* _Records shown_
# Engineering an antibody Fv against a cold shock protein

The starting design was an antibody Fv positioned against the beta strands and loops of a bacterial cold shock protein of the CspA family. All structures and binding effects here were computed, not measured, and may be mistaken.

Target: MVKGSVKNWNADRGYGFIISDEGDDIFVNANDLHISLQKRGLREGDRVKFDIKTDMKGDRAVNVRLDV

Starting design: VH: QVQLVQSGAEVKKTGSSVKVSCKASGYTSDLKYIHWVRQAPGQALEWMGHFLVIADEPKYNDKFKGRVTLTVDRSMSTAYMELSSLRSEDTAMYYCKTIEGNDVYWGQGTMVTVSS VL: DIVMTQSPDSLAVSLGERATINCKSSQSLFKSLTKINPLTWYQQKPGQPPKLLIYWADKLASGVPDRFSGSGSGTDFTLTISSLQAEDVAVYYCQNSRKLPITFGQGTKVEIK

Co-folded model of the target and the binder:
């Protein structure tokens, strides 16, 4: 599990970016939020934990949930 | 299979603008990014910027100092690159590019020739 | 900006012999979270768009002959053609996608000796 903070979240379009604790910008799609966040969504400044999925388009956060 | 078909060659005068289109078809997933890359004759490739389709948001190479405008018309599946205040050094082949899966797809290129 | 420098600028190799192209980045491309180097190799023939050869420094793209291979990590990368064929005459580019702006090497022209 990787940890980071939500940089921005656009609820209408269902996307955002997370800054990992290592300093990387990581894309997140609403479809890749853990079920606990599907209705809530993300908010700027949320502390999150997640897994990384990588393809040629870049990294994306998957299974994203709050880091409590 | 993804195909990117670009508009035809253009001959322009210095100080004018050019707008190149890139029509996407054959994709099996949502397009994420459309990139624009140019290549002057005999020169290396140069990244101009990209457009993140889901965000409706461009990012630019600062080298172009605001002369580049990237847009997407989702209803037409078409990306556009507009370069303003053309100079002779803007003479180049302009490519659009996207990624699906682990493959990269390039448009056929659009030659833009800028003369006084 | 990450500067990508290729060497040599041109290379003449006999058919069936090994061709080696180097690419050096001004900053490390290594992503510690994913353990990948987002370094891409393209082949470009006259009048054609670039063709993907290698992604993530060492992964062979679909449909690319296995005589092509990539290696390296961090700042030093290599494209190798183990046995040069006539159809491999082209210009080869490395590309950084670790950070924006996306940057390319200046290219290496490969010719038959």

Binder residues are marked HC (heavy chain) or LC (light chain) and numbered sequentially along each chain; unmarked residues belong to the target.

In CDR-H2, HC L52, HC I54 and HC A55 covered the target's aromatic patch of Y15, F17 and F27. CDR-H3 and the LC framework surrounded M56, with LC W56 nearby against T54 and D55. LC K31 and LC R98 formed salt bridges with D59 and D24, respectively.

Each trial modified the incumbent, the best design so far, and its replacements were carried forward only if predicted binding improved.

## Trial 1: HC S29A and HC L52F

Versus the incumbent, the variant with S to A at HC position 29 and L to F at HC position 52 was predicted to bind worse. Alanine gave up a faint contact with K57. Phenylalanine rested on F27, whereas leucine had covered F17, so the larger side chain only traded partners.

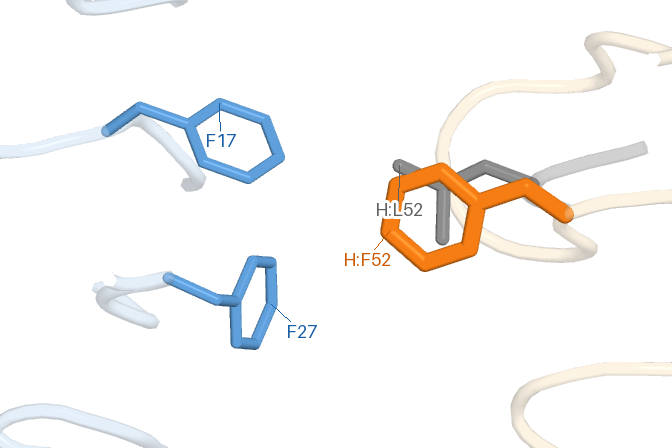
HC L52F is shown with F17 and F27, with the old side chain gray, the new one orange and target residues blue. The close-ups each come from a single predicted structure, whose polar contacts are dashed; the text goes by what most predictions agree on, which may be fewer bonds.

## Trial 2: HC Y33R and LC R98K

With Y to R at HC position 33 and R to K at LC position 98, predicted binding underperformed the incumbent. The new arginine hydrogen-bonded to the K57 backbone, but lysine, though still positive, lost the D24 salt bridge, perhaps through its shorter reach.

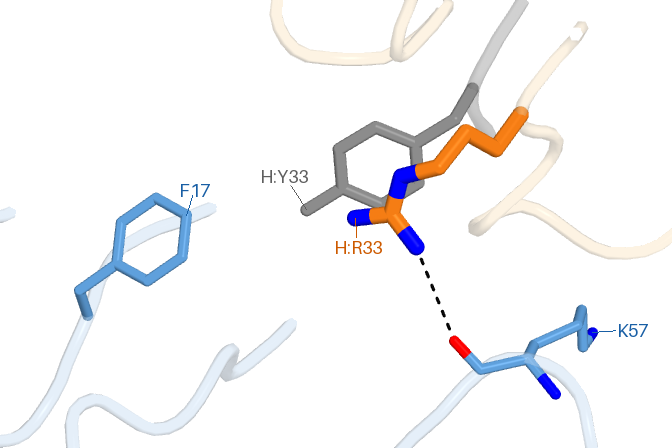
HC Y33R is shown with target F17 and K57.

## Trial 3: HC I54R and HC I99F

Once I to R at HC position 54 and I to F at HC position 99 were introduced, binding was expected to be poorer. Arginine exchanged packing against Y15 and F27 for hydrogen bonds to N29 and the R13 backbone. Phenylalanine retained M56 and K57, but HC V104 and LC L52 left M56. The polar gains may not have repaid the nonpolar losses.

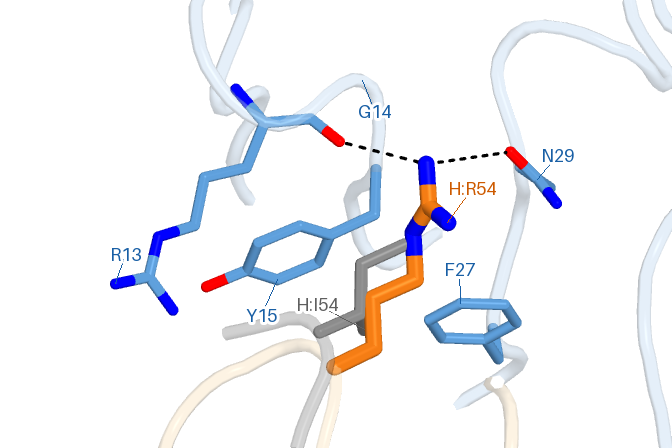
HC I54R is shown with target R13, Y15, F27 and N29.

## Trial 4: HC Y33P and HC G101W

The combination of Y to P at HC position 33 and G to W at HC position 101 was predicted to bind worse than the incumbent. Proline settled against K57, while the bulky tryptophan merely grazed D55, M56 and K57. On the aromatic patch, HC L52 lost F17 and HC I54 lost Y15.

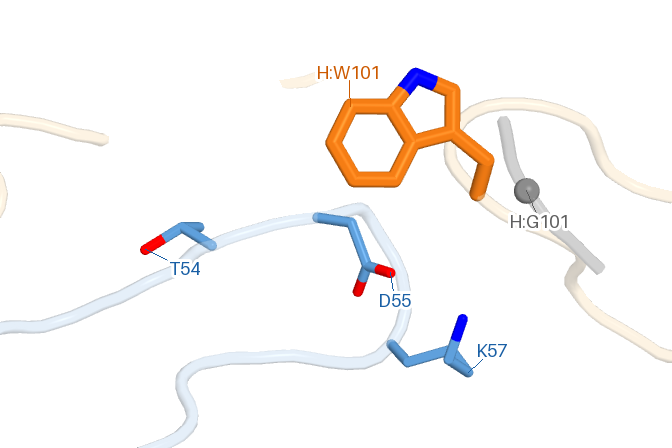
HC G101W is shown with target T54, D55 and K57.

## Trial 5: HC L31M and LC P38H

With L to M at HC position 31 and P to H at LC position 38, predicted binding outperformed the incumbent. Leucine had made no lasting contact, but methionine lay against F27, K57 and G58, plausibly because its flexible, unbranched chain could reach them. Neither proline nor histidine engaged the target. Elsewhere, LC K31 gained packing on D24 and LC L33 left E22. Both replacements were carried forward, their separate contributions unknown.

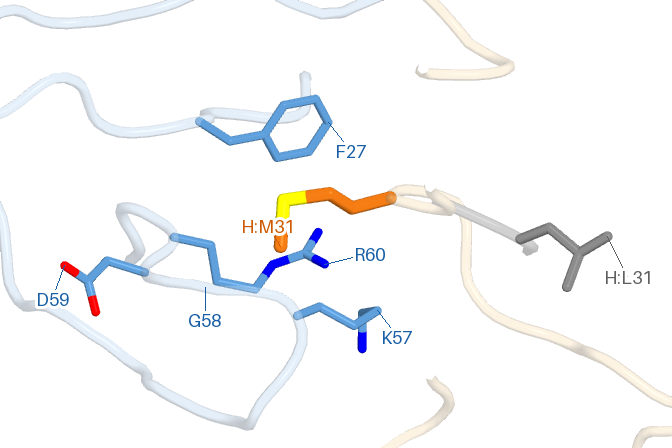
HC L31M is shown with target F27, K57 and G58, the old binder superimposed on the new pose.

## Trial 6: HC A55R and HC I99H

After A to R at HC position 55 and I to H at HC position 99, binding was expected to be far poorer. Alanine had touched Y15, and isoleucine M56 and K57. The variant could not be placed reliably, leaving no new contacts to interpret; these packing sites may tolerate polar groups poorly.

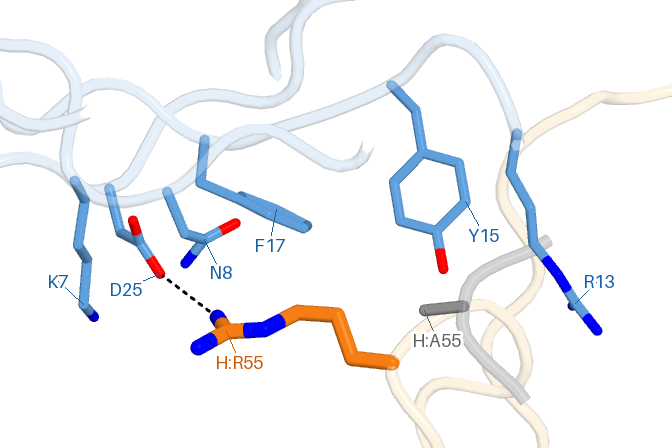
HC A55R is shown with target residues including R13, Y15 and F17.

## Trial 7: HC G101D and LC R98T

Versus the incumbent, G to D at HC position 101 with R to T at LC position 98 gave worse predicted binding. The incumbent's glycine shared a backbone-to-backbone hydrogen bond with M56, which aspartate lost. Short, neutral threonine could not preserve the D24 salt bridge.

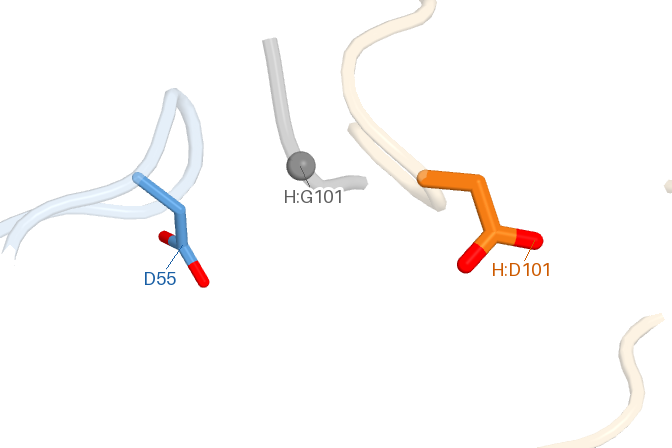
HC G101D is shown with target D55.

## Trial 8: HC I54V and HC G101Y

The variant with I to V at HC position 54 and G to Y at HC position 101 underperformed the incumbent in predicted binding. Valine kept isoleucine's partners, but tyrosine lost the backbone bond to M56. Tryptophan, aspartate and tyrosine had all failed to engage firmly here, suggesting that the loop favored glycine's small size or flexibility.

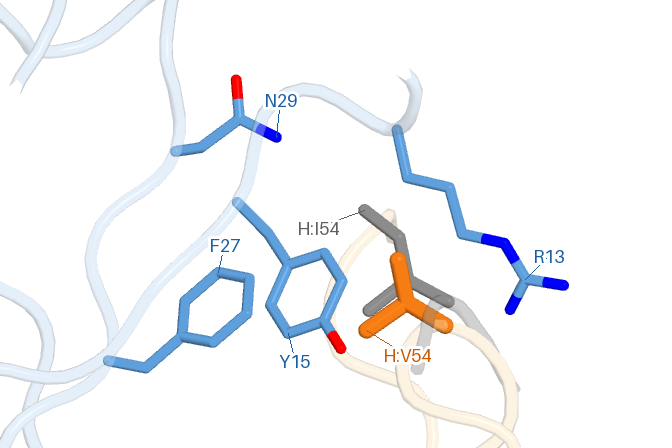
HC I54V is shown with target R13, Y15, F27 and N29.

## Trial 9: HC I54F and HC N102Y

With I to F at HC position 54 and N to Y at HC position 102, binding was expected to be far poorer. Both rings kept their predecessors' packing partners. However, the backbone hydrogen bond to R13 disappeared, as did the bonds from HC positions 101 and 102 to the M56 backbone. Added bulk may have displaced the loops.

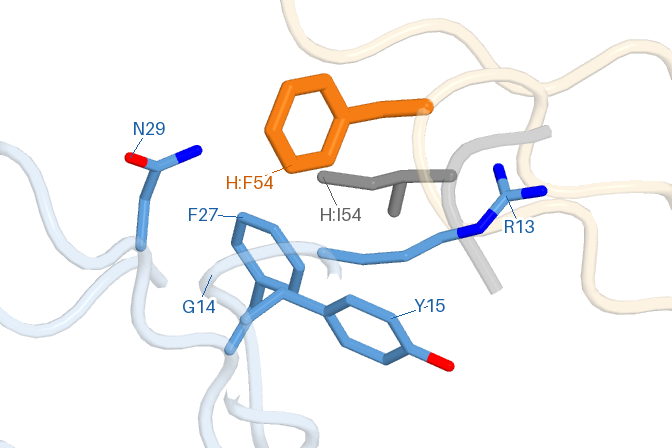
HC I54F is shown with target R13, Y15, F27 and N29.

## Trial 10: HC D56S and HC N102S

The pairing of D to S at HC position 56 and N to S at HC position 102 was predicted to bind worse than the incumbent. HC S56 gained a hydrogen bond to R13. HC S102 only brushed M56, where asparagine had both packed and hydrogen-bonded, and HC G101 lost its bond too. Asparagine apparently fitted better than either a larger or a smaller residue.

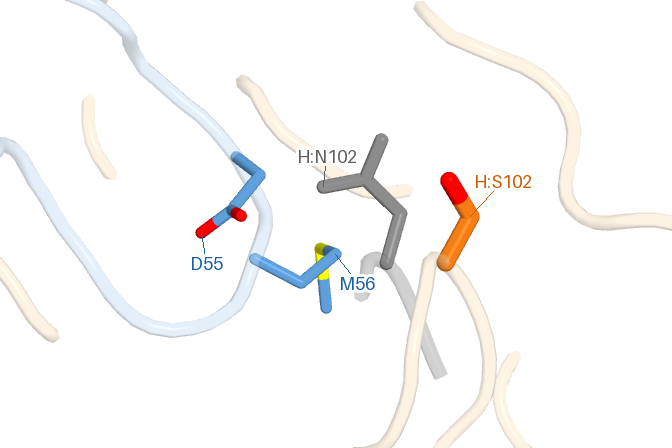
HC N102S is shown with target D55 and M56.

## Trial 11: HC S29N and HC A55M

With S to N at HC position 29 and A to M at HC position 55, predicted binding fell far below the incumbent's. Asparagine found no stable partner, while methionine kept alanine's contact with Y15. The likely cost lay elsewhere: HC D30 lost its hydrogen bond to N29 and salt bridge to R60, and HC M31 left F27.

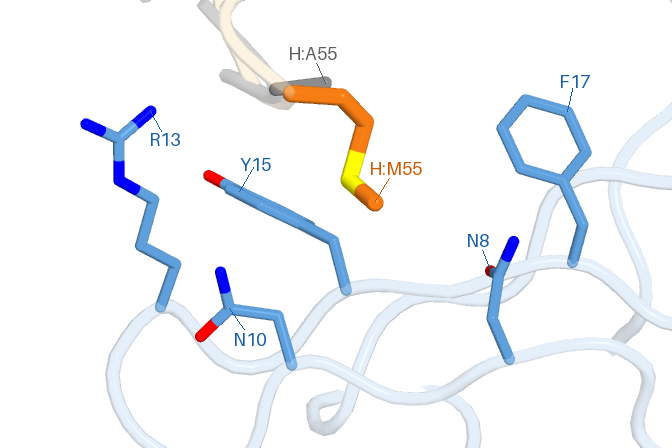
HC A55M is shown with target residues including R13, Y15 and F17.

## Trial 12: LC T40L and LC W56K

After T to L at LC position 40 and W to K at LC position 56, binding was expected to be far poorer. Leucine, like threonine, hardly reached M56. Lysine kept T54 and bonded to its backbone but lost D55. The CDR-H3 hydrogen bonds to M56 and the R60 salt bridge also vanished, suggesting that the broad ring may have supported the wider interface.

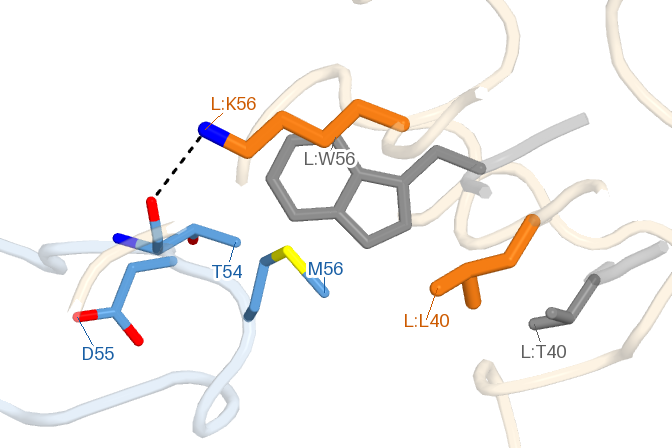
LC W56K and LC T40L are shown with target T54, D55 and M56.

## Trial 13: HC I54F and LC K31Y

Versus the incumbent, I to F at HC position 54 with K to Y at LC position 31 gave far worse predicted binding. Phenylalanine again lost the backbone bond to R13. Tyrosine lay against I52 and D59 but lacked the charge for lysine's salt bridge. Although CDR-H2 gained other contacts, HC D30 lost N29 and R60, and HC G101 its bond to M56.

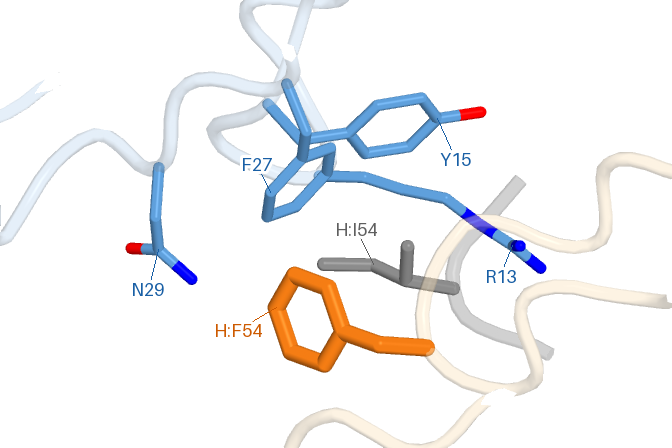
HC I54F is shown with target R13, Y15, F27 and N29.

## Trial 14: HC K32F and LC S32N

* _Task directions_
Please output an exact copy of the lines above, from the opening line of the data down to the line that contains "Co-folded model of".

* _Your solution_
# Engineering an antibody Fv against a cold shock protein

The starting design was an antibody Fv positioned against the beta strands and loops of a bacterial cold shock protein of the CspA family. All structures and binding effects here were computed, not measured, and may be mistaken.

Target: MVKGSVKNWNADRGYGFIISDEGDDIFVNANDLHISLQKRGLREGDRVKFDIKTDMKGDRAVNVRLDV

Starting design: VH: QVQLVQSGAEVKKTGSSVKVSCKASGYTSDLKYIHWVRQAPGQALEWMGHFLVIADEPKYNDKFKGRVTLTVDRSMSTAYMELSSLRSEDTAMYYCKTIEGNDVYWGQGTMVTVSS VL: DIVMTQSPDSLAVSLGERATINCKSSQSLFKSLTKINPLTWYQQKPGQPPKLLIYWADKLASGVPDRFSGSGSGTDFTLTISSLQAEDVAVYYCQNSRKLPITFGQGTKVEIK

Co-folded model of the target and the binder:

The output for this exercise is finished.